Die Anklage gegen den Marktführer Desowag („Xyladecor“ und „Xylamon“) ist eine Art Pilotprozeß: Die Staatsanwaltschaft hatte ursprünglich in acht Jahren gegen 40 Firmen ermittelt. Seit Oktober 1992 ist auch Chemiemulti Bayer Leverkusen mit von der Partie: Der Konzern war bis 1986 an der Desowag beteiligt – Anfang Oktober durchsuchten Beamte des Bundeskriminalamtes Konzerngebäude in Leverkusen und Wuppertal. Acht Verantwortlichen wirft die Staatsanwaltschaft vor, die Herstellung und den Vertrieb der Gifte nicht unterbunden zu haben, obwohl ihnen die Gefährlichkeit bekannt gewesen sei.

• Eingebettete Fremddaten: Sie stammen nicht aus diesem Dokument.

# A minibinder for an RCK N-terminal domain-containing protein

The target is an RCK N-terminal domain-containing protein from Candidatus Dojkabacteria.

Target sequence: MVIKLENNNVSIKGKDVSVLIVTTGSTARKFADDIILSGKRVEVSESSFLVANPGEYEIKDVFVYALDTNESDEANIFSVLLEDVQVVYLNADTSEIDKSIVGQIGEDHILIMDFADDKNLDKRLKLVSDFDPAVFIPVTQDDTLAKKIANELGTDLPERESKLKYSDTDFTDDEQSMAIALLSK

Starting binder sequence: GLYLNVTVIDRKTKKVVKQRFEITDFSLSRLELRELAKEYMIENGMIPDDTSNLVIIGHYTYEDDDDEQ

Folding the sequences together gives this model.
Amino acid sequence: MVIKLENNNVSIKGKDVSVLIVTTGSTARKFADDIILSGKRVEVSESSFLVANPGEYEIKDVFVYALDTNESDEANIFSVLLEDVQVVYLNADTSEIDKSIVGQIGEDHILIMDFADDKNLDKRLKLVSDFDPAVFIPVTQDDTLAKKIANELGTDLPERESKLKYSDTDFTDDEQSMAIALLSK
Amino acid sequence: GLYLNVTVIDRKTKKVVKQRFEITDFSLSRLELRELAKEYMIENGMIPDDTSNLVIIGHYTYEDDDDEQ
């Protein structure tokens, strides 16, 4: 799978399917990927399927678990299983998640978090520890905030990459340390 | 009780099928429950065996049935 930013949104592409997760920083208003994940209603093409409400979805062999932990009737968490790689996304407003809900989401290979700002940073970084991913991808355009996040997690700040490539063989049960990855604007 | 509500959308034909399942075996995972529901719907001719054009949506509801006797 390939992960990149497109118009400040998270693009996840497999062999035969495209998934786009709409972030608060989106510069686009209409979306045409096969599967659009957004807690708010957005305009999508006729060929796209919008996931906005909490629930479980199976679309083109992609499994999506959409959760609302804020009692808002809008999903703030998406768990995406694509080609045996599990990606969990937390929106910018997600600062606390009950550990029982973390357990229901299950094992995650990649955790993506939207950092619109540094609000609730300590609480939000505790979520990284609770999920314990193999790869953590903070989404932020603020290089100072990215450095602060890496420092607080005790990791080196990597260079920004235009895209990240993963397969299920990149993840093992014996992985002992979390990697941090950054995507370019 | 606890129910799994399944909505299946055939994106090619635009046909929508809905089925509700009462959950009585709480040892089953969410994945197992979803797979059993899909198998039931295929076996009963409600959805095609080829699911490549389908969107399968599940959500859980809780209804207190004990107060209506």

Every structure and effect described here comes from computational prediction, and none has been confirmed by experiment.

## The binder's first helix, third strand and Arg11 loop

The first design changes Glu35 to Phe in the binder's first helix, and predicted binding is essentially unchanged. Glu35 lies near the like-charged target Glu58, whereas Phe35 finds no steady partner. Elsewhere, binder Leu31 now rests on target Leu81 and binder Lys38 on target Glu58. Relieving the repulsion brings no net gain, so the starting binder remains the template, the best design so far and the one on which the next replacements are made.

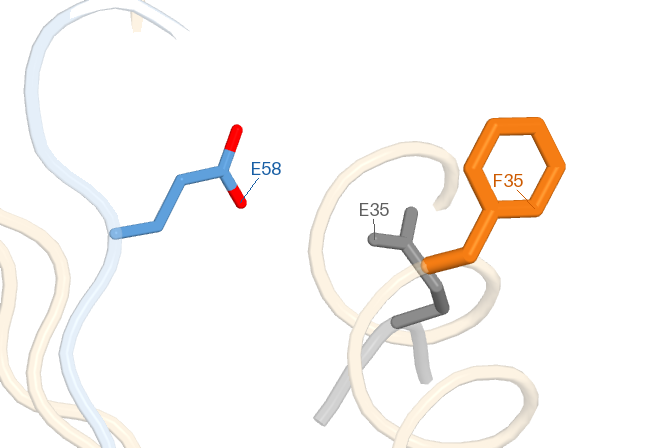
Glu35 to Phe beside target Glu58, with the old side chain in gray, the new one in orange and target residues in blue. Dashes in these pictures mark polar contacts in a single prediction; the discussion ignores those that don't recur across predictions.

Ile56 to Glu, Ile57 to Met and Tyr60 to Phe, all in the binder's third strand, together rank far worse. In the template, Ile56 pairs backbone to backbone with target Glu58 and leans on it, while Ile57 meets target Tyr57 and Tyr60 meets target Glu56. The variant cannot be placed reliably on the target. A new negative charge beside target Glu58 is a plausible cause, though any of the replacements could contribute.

Für die Unternehmen könnte eine Verurteilung der beiden Desowag-Manager dramatische Folgen haben: Mehrere Dutzend Zivilprozesse auf Schadensersatz und Schmerzensgeld sind derzeit anhängig. Die Verfahren sollen erst nach dem Urteil von Frankfurt weitergehen. Käme es dort zu einer Verurteilung, würden Ersatzansprüche in den Zivilverfahren leichter durchzusetzen sein – in Milliardenhöhe und gegen die betreffenden Firmen. Am Ende der Leidensgeschichte unzähliger Holzschutzmittel-Anwender könnte dann auch der Ruin der Unternehmen stehen. Selbst bei einem Freispruch sind die Chancen in den Zivilprozessen nicht zwangsläufig dahin: Der Frankfurter Prozeß hat bislang unabhängig vom ersten Hauptgutachten eines belegt: Die Holzschutzmittel sind als Krankheitsverursacher nicht auszuschließen. Ungeachtet vom Ausgang des Frankfurter Verfahrens fordert die Verbraucher-Initiative weiterhin die Einrichtung eines Drei-Milliarden-Fonds für Chemikaliengeschädigte – durch Industrie und Bundesregierung.